Şöyle bir olanlara bakalım: Öncelikle tüm olumsuzluklara rağmen, halkın direnci
kırılmadı. Çünkü, onlar “Allah sabredenlerle beraberdir.” inancını iliklerine kadar
hissediyor ve buna iman ediyorlar. Küçücük çocuklar; “Burası, benim toprağım yiyecek
de olmasa, ilaç da olmasa, ben burada öleceğim. Bu toprak bizim!” diye haykırıyor. Ve bunu, herkesten duyabiliyorsunuz. Bu bir azim ve kararlılıktır. Kutlarım bu yürekleri.
Bu direncin herkes yanında olmalı. En azıyla tepkilerini göstermeli. Günde dökülecek bir damla gözyaşı da mı yok? Bari onu yapmalı.
Ellerimiz ve yüreklerimiz duada olmalı Bu sevdayı canlı tutmalı. Bu kutlu mücadelenin taraftarı olmalı insanım diyen herkes.
Tüm dünya halkları, bu masumlara yapılan orantısız saldırı karşısında dimdik ayağa kalktı. Sanatçısı, futbolcusu, meslek adamları, öğrenciler, Hristiyanlar, sade Yahudiler, ateistler bile ayağa kalktı. Dünya; “Free, Free Palestine! / Bağımsız Filistin!” diye haykırıyor. Bombalar arasında dans ediyor Filistinli gençler. Bu da? dünyada aynı anda yankılanıyor. Güreşçisi, futbolcusu aynı ritmi gösteriyor insanlığa.

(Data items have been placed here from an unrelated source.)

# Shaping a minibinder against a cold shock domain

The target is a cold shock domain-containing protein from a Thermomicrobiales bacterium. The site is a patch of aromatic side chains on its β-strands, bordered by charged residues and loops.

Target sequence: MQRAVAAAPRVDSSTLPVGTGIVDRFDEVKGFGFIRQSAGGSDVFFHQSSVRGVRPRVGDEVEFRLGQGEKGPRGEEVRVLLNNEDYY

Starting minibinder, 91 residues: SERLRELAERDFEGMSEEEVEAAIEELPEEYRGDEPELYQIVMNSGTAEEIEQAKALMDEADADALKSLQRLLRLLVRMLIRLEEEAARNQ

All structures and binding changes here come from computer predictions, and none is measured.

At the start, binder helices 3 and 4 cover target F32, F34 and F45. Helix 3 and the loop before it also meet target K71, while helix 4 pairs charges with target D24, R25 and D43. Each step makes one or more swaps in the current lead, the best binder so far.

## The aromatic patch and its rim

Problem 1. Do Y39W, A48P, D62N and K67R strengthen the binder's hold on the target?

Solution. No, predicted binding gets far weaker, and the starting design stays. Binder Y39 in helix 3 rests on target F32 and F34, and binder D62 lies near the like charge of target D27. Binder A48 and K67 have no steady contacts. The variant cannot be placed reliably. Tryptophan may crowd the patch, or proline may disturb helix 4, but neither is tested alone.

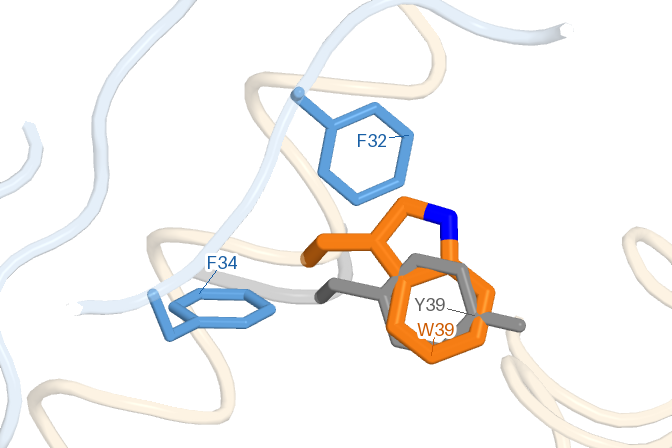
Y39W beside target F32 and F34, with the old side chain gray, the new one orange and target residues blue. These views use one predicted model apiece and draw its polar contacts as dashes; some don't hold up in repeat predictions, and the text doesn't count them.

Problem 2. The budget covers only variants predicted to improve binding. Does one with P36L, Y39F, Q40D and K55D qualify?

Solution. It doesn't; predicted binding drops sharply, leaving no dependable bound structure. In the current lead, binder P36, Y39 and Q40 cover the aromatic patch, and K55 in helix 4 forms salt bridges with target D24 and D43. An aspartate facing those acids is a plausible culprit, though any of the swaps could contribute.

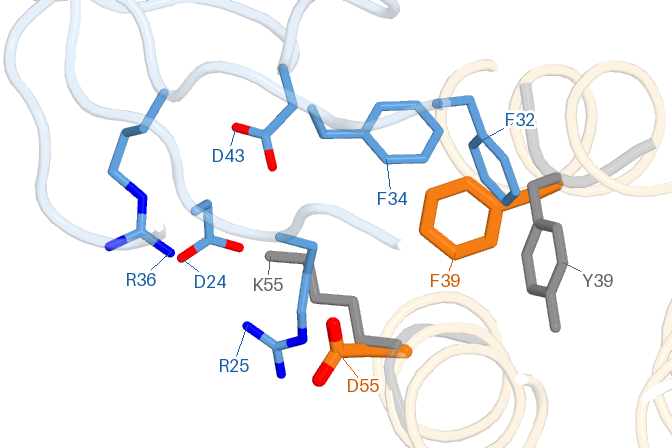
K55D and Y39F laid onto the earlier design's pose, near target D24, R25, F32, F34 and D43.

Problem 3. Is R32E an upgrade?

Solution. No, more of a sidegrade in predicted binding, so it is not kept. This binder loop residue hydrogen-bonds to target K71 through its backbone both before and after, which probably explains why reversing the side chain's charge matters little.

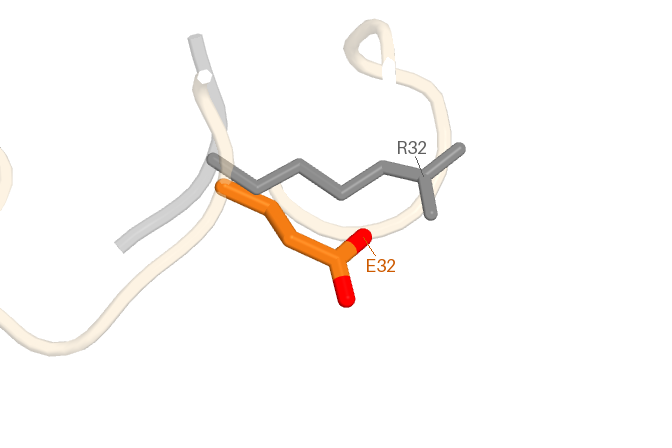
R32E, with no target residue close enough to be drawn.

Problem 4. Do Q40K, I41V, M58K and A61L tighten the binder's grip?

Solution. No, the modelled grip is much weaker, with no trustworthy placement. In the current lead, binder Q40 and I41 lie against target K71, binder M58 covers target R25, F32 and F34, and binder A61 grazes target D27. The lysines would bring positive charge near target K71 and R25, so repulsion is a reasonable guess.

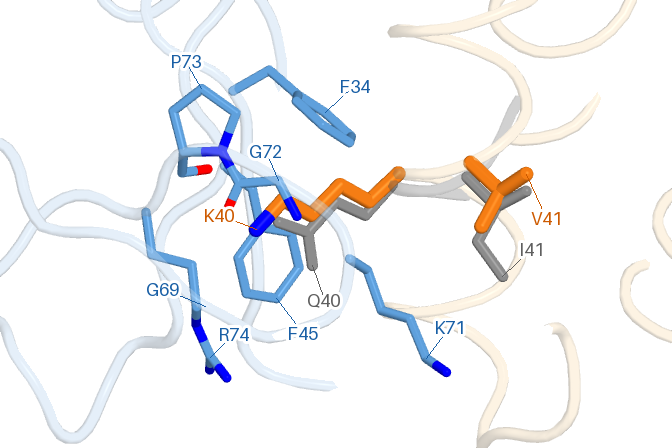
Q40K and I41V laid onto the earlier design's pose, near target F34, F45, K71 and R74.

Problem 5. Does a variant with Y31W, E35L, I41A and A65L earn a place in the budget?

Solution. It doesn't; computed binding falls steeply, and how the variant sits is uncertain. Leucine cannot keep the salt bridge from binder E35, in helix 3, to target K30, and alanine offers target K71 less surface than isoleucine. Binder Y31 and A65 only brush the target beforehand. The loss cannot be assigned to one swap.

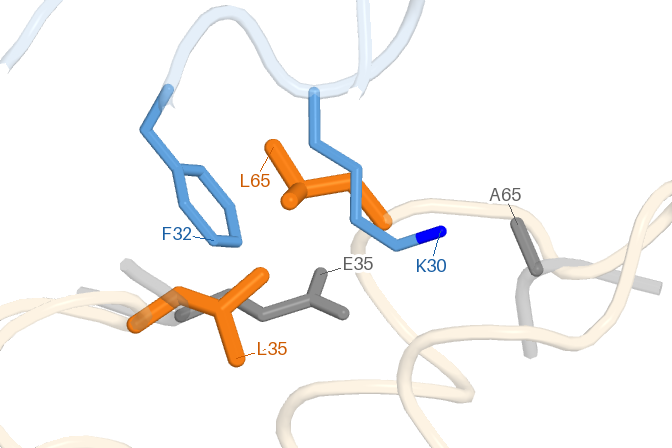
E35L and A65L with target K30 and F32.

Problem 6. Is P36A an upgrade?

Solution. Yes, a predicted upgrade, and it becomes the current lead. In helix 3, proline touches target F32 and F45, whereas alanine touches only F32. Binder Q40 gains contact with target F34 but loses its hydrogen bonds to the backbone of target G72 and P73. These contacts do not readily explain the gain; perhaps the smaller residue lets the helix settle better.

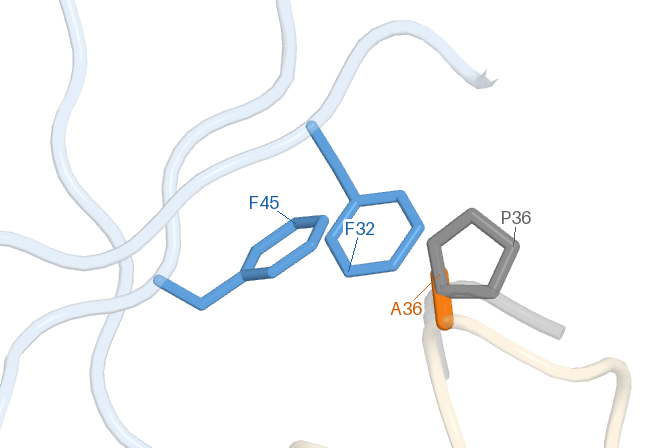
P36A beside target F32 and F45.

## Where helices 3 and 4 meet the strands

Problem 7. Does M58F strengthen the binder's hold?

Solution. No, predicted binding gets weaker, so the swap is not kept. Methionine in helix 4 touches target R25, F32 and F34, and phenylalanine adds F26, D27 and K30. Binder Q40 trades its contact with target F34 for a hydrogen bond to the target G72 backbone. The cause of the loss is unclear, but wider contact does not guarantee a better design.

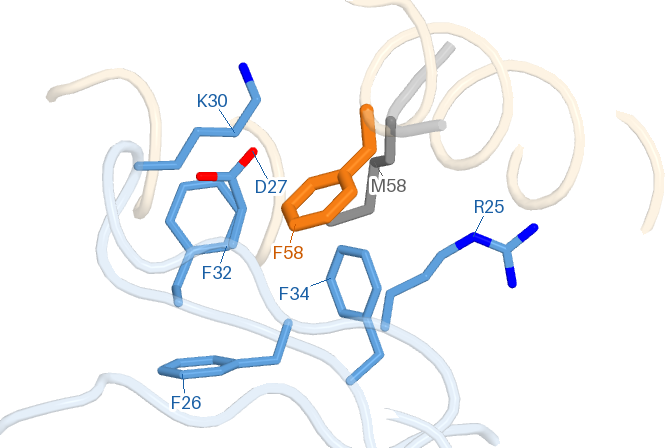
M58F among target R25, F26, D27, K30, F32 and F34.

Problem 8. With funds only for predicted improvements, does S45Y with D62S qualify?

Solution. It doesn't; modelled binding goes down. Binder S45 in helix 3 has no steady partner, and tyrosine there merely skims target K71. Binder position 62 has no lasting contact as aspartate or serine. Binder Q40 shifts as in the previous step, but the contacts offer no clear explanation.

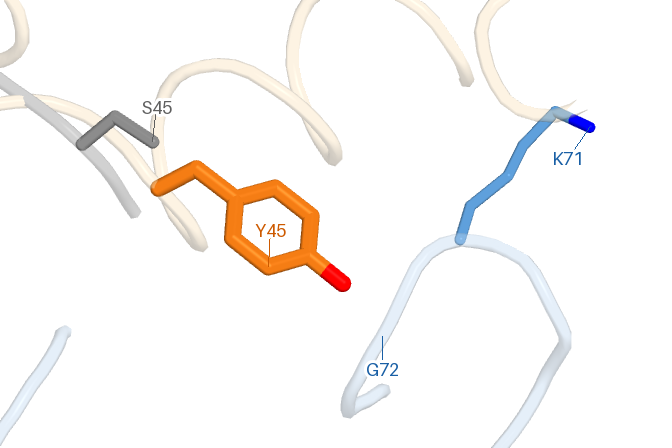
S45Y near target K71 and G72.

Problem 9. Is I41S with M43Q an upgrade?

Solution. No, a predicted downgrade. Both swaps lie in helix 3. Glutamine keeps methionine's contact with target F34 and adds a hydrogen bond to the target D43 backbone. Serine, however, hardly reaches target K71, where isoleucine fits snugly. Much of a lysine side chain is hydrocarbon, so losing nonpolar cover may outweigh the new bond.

Kur’an’a koşan Hristiyan, Yahudi, ateistlere şahit oluyoruz. Topluca Müslüman olanlara tanık oluyoruz. Kur’an okuyan ve oradan beslenen insanlara şahit oluyoruz.
Evladını şehit veren annenin; “Allah bize yeter, O ne güzel vekil / Allah sabredenlerle beraberdir.” diye metanet gösteren kadın ve erkekler, dünyanın ilgisini çekiyor. Bu nasıl bir güç, bu nasıl bir iman diye hayretlere düşüyor dünya halkları. Siz bu tebliği, bu duyuruyu tüm sosyal medyalar emrinize verilse, dünyanın en iyi hatipleri konuşsa, en iyi reklam ajansları size çalışsa, bu kadar mübarek bir netice alamazsınız.
Filistinli bir papazın kendisine soru soran muhabir verdiği cevaba bakın; “Burada tüm Müslümanlar öldürülse, camide ezan okuyacak kalmasa ne yaparsınız? “ diye sorulduğunda; “Müslümanlara hürmeten, onlara saygı için burada ezanı ben okurum!” diyor. Şu cevaba bakın kardeşim.
Bunu siz hangi güçle yapabilirdiniz? Bu, Allah yolunda cihadın ve vatanını, namusunu, değerlerini savunmanın mübarek meyvesidir.
ABD ateşkes oylamasında yalnız kaldı. Dünya tarihinde ilk olan bir olaydır bu zannımca. Bu, aslında ABD yüzyılının sonunun başlangıcı olmuştur. Onlar da hesap verecek insanlığa. Kıta yerlilerinin, Irak’ın, Afganistan’ın ve daha nice masumlarının kanının hesabını verecek.
Korkaklar ve yaptıklarının hesabını veremeyen katiller, aşırı şiddet kullanırlar. Bu, onların korkaklığının sonucudur. Bu nedenle kendi adamlarını bile vurdular ve ilk gün eğlencedeki kendi halkını taradılar. Hastane, kamp, cami, okul, kilise bombalanır mı yahu! İster oralara Hamas sığınsın, bu yapılır mı çocuklara, kadınlara? Ne oldu? Kaç mücahit şehit ettin? Diyelim, beş bin. O da senin iddian. Farz edelim ki doğrusun geriye kırk, kır beş bin yetenekli ve ne yaptığının farkında olan mücahit grubu var. Sana dünyayı dar edecek inşallah.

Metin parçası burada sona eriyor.